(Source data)
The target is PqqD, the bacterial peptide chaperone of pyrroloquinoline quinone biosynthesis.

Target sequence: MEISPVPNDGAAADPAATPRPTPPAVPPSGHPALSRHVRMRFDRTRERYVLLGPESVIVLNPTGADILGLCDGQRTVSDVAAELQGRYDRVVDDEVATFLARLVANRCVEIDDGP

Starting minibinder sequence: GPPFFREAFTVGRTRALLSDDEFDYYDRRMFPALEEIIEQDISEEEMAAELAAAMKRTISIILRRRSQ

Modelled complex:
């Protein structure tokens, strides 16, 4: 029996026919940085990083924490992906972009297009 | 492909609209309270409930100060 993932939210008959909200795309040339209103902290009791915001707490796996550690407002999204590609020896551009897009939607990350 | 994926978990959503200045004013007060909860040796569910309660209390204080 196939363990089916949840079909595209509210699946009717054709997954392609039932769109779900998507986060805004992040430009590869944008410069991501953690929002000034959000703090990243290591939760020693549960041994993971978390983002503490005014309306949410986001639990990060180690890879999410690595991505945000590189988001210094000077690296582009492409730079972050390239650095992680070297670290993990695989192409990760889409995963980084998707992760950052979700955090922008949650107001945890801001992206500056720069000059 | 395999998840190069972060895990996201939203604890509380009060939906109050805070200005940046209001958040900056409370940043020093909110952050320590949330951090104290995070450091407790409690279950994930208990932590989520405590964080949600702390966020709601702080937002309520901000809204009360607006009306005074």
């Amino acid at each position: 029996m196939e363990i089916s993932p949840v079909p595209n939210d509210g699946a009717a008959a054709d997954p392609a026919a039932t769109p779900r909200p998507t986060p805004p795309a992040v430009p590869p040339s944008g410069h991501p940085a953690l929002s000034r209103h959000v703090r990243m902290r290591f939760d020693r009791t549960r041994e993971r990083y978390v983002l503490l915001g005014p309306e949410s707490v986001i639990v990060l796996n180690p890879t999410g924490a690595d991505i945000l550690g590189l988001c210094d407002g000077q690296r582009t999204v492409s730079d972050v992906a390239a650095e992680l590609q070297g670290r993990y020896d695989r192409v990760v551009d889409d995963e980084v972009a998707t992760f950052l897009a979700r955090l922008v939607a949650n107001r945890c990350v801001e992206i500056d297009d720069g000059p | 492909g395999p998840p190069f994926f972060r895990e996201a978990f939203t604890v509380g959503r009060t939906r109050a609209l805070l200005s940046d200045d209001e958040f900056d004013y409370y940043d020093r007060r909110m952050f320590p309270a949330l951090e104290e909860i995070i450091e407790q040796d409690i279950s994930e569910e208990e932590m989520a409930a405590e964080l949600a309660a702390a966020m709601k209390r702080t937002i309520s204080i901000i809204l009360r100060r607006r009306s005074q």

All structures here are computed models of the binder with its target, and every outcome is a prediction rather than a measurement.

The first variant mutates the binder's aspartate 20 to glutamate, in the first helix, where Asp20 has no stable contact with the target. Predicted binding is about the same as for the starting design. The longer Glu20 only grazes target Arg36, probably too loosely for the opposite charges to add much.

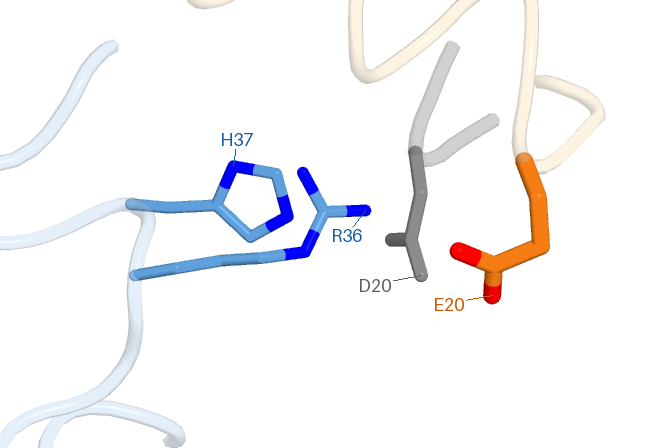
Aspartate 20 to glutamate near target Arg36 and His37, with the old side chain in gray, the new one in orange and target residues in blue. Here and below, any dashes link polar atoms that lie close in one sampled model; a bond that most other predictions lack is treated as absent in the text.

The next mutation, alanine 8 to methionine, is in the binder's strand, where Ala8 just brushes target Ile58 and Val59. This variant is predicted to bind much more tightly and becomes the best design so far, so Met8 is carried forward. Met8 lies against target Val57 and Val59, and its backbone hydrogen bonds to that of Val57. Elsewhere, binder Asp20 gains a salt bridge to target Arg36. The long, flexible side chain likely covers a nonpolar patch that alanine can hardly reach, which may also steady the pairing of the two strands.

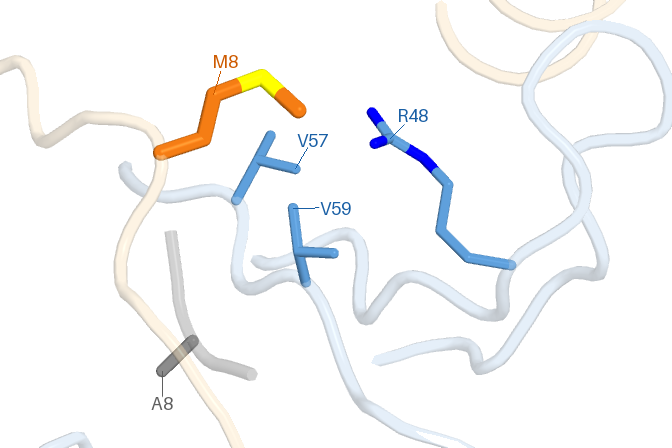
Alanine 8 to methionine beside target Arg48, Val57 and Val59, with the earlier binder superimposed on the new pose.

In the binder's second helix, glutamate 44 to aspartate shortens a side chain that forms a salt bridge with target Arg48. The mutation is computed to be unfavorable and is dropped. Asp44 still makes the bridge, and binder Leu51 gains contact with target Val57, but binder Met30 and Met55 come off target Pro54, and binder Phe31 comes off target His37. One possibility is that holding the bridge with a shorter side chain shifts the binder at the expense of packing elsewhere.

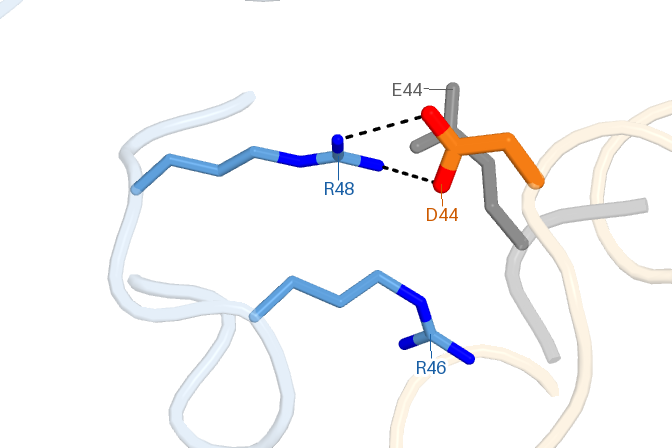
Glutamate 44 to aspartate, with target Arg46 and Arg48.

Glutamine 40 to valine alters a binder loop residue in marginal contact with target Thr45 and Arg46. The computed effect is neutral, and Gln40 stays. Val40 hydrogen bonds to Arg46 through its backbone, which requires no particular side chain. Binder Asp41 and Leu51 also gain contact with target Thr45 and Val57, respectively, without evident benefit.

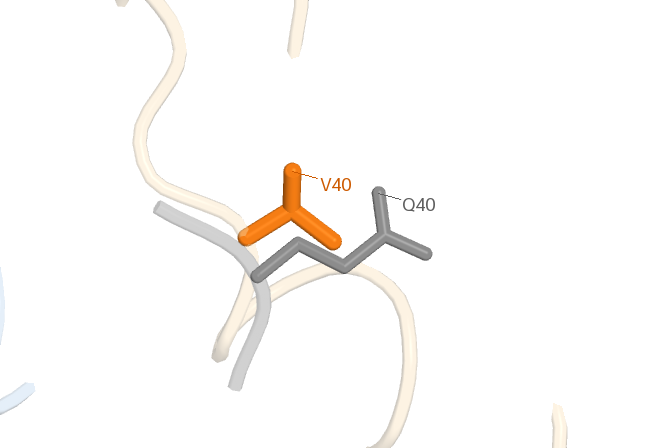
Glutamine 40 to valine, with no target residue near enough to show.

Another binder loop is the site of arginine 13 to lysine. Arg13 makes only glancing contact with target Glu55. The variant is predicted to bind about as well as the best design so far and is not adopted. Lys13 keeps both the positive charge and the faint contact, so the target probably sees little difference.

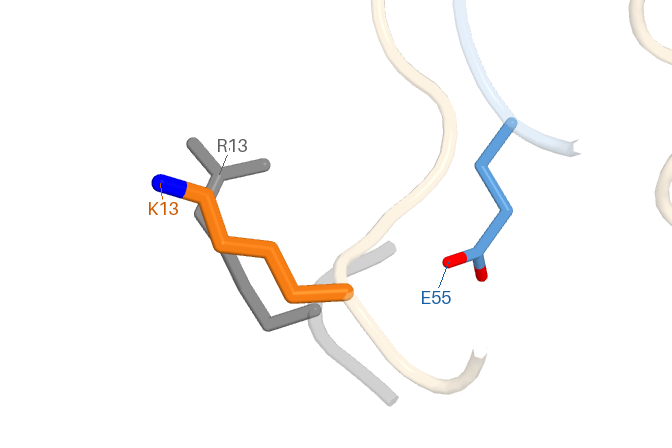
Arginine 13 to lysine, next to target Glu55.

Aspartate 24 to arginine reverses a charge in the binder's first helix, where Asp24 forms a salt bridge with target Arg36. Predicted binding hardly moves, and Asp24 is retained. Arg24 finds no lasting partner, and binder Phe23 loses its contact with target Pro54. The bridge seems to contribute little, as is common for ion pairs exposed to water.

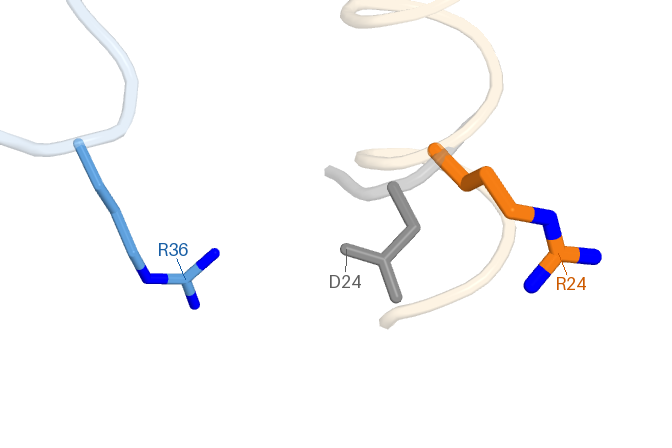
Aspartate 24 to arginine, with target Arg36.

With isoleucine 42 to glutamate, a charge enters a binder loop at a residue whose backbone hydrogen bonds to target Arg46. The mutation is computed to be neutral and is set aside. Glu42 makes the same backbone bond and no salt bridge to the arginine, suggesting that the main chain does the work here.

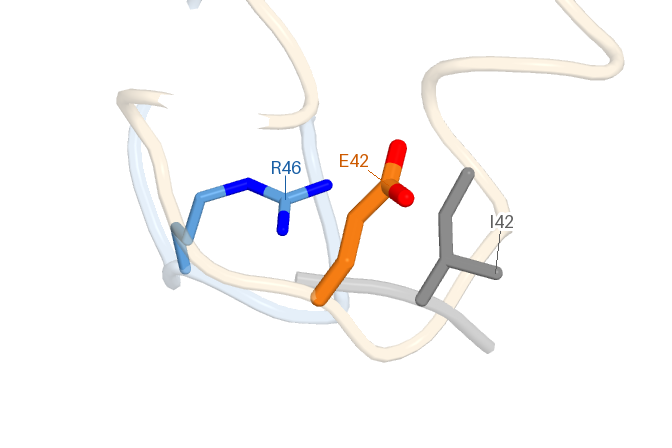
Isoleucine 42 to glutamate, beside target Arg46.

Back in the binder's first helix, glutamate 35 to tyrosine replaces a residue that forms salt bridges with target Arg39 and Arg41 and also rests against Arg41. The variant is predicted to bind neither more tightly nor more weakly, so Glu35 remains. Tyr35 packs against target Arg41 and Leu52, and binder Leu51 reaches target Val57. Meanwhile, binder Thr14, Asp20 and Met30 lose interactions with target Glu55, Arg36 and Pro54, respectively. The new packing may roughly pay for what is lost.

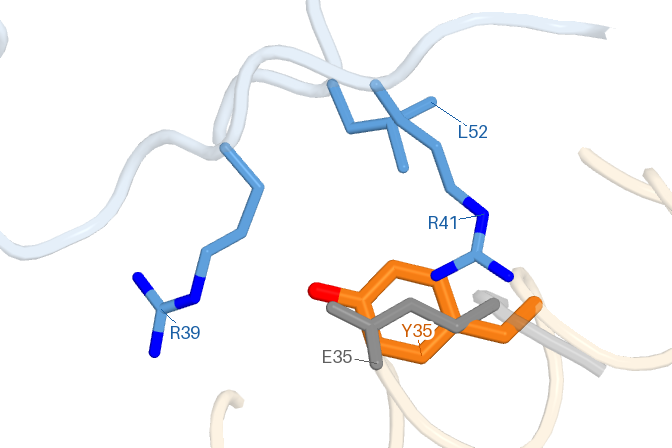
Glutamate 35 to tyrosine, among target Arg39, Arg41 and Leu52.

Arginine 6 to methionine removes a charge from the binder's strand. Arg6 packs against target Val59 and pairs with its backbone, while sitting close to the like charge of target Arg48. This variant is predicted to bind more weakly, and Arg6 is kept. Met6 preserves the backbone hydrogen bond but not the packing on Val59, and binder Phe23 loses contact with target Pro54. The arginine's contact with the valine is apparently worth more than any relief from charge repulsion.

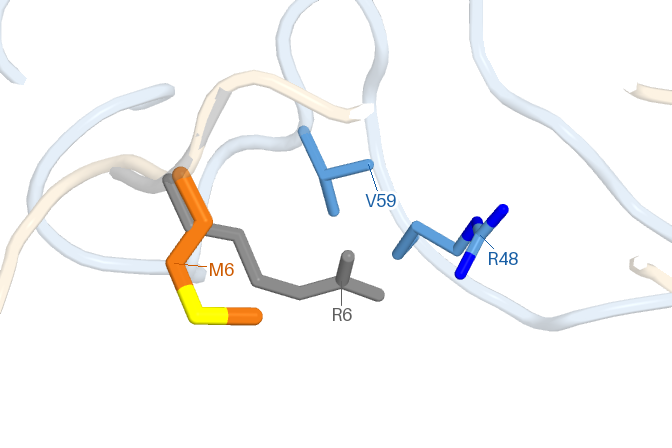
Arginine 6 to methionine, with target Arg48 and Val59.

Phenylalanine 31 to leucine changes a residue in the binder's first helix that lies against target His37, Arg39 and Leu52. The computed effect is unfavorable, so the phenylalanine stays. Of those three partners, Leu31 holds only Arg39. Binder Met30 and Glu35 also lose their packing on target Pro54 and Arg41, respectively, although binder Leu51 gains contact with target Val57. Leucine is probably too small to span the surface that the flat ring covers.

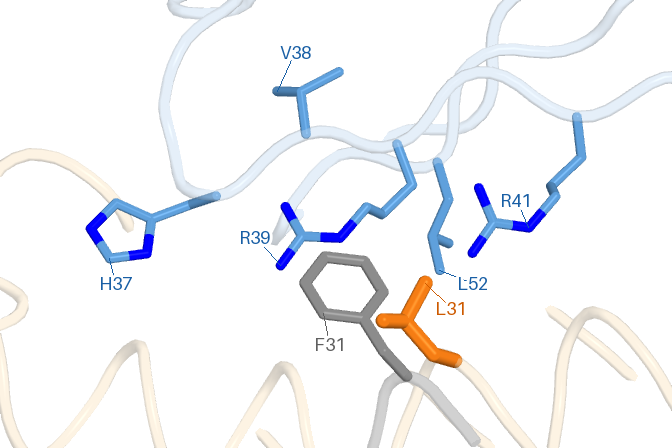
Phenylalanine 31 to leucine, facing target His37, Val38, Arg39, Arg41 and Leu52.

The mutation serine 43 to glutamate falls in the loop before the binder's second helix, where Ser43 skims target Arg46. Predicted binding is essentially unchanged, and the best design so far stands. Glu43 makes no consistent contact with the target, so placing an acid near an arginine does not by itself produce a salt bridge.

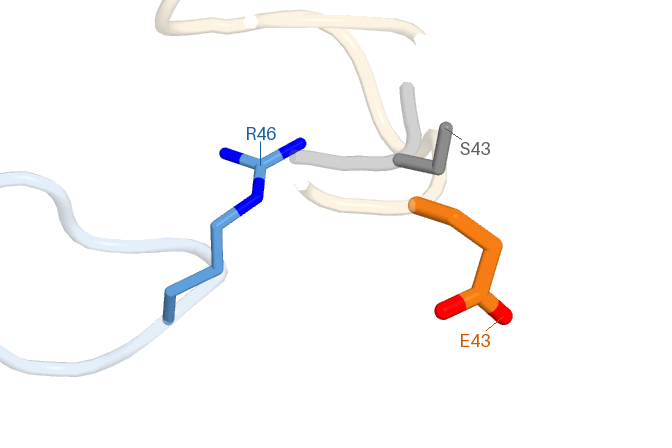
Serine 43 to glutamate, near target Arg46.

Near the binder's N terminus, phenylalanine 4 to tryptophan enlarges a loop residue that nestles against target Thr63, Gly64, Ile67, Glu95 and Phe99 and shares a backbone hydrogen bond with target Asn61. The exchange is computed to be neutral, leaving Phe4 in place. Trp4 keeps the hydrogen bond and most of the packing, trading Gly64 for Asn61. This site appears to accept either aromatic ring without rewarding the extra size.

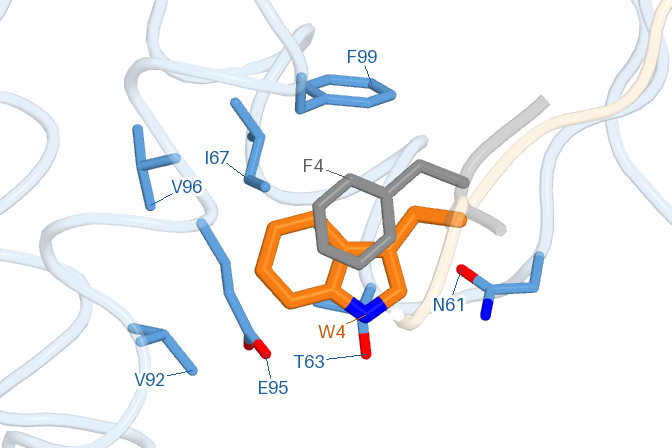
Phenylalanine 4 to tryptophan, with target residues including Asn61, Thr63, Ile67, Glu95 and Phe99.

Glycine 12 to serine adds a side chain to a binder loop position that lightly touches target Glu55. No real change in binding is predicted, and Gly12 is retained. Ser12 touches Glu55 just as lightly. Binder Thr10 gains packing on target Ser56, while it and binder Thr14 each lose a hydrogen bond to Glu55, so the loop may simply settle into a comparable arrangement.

* [Task brief]
Report how many lines of the data above hold the string "without". Nothing else belongs in the answer.

* [Solved problem]
2